Your family shareholders should know what time it is for your family business, and why.  It is not unusual for companies to oscillate between planting and harvesting over time, so a format like that in Exhibit 1 can be used with either historical or prospective cash flows, depending on what message you need to convey to your family shareholders.

How Are We Managing Financial Risk?

Family businesses manage financial risk through capital structure, or deciding how much money to borrow.  Companies that are in planting mode need additional capital, and that capital can come from the bank or from shareholders.  In contrast, family businesses that are harvesting have “excess” capital to return to capital providers.

Exhibit 2 illustrates how family businesses manage financial risk through capital structure.

Our planting company from Exhibit 1 needs $17 million of outside capital (the excess of investing over operating cash flows).  That capital can come from lenders or in the form of new equity from shareholders.  Relying primarily on debt increases the financial risk of the company, all else equal.  It also potentially increases future returns to family shareholders.

If it is harvest time, the family business will have “excess” capital that can be used either to repay debt or distribute to shareholders through dividends or redemptions.  Repaying outstanding indebtedness is the more cautious approach for harvesters, while making distributions to shareholders is the more aggressive path.

Bringing It All Together: What Is the Plot for Your Family Business?

Together, the two questions answered by the cash flow statement (What time is it?
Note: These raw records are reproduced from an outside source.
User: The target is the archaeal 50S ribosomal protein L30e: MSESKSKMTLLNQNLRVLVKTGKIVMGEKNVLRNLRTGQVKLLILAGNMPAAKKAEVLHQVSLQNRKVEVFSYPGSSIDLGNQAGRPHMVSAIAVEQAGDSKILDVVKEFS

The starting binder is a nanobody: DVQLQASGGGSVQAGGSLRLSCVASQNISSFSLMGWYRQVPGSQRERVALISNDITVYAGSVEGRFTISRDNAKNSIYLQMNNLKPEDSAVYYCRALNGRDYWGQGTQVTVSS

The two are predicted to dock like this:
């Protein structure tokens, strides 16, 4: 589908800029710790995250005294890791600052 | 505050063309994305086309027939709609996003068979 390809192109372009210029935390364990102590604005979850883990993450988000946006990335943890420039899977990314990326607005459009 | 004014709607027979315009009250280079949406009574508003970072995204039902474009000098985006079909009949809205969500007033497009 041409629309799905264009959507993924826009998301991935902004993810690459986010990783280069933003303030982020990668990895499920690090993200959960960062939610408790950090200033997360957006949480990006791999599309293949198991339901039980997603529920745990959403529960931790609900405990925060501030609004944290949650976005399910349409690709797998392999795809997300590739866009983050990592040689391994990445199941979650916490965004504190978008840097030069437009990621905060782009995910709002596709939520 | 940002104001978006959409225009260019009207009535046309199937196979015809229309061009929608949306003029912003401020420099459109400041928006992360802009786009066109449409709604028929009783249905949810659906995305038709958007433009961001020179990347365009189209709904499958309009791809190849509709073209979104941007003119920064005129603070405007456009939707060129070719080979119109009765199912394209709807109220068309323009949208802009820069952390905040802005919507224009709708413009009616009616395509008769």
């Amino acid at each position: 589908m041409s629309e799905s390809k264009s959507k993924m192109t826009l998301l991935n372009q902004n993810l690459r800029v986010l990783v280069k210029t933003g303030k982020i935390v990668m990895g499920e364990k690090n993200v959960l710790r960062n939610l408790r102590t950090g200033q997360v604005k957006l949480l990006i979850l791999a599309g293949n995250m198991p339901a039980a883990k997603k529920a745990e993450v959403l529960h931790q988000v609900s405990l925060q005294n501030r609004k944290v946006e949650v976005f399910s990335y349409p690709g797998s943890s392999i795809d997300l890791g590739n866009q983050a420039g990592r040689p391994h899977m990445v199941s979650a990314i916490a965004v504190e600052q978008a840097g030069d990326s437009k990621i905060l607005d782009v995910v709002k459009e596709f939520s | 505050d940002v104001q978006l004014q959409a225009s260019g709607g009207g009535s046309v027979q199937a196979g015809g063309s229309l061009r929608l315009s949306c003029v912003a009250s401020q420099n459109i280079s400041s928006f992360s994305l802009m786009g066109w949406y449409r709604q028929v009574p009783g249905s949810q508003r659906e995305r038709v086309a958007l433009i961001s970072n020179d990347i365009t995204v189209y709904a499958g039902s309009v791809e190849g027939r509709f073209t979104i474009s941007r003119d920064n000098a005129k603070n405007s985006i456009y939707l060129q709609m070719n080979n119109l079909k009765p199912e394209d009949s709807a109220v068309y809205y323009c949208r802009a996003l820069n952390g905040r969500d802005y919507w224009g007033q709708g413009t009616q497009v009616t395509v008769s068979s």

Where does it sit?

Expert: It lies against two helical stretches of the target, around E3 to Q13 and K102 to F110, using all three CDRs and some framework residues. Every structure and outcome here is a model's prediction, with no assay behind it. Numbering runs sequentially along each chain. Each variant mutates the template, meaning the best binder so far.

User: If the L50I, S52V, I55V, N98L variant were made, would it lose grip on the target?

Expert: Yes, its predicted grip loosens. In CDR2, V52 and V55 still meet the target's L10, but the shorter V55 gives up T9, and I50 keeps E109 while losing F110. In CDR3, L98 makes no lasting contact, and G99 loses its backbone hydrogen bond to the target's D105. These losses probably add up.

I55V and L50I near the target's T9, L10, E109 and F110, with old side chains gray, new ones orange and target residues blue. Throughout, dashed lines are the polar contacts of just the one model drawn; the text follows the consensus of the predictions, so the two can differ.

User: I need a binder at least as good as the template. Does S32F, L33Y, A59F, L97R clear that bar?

How are we managing financial risk?) reveal the basic underlying plot for your family business.  Exhibit 3 outlines the four basic plots.

The black checkmarks in Exhibit 3 indicate the dominant story threads for each plot, while the grey checkmarks identify secondary themes that may or may not be present in a particular story.

  • Plot #1 :: Aggressive Planting. When family businesses finance their capital needs during planting season with debt, they are following the aggressive planting script.  This is the most nail-biting plot of them all, with the uncertainty of future returns from current investment compounded by increasing financial leverage.  If the borrowing is accompanied by shareholder distributions, the risk profile is even more elevated.
  • Plot #2 :: Cautious Planting. Occasionally family businesses in planting mode will opt to finance their capital needs with new equity rather than debt.  Family businesses often eschew seeking outside (non-family) equity capital, so this plot is less common.  However, with the number of investment funds seeking minority stakes in family businesses increasing and the growing use of joint ventures and other “synthetic” equity raises, this plot may become more prevalent.
  • Plot #3 :: Aggressive Harvesting. Harvesters have “excess” capital to dispose of.  Aggressive harvesters prefer to leave existing debt outstanding and distribute to shareholders in the form of dividends or share repurchases.  The most aggressive harvesters actually continue to borrow more money to fund even more substantial shareholder distributions.
  • Plot #4 :: Cautious Harvesting. More risk averse harvesters view the “excess” capital at their disposal as an opportunity to repay outstanding debt.  In other words, rather than provide an immediate return to family shareholders, the companies use the proceeds from harvest to reduce the risk profile of the family business and/or prepare the balance sheet for the next planting cycle.

The narrative details for your family business will be as unique as your family.  Yet, the underlying story for your family business ultimately fits into one of these four basic plots.  What is yours?


Our objective in this series of posts has been to give our readers some examples of how to communicate financial results more effectively.  Financial statements include lots of financial data.  The first step in effective communication is identifying the key themes that really matter to family shareholders.  Exhibit 4 recaps the key themes we have identified from each financial statement.

Focusing on these key themes will help you prune away unnecessary numbers and details, allowing you to communicate in a way that can actually promote positive engagement among your family shareholders.  And that is an investment with a high return.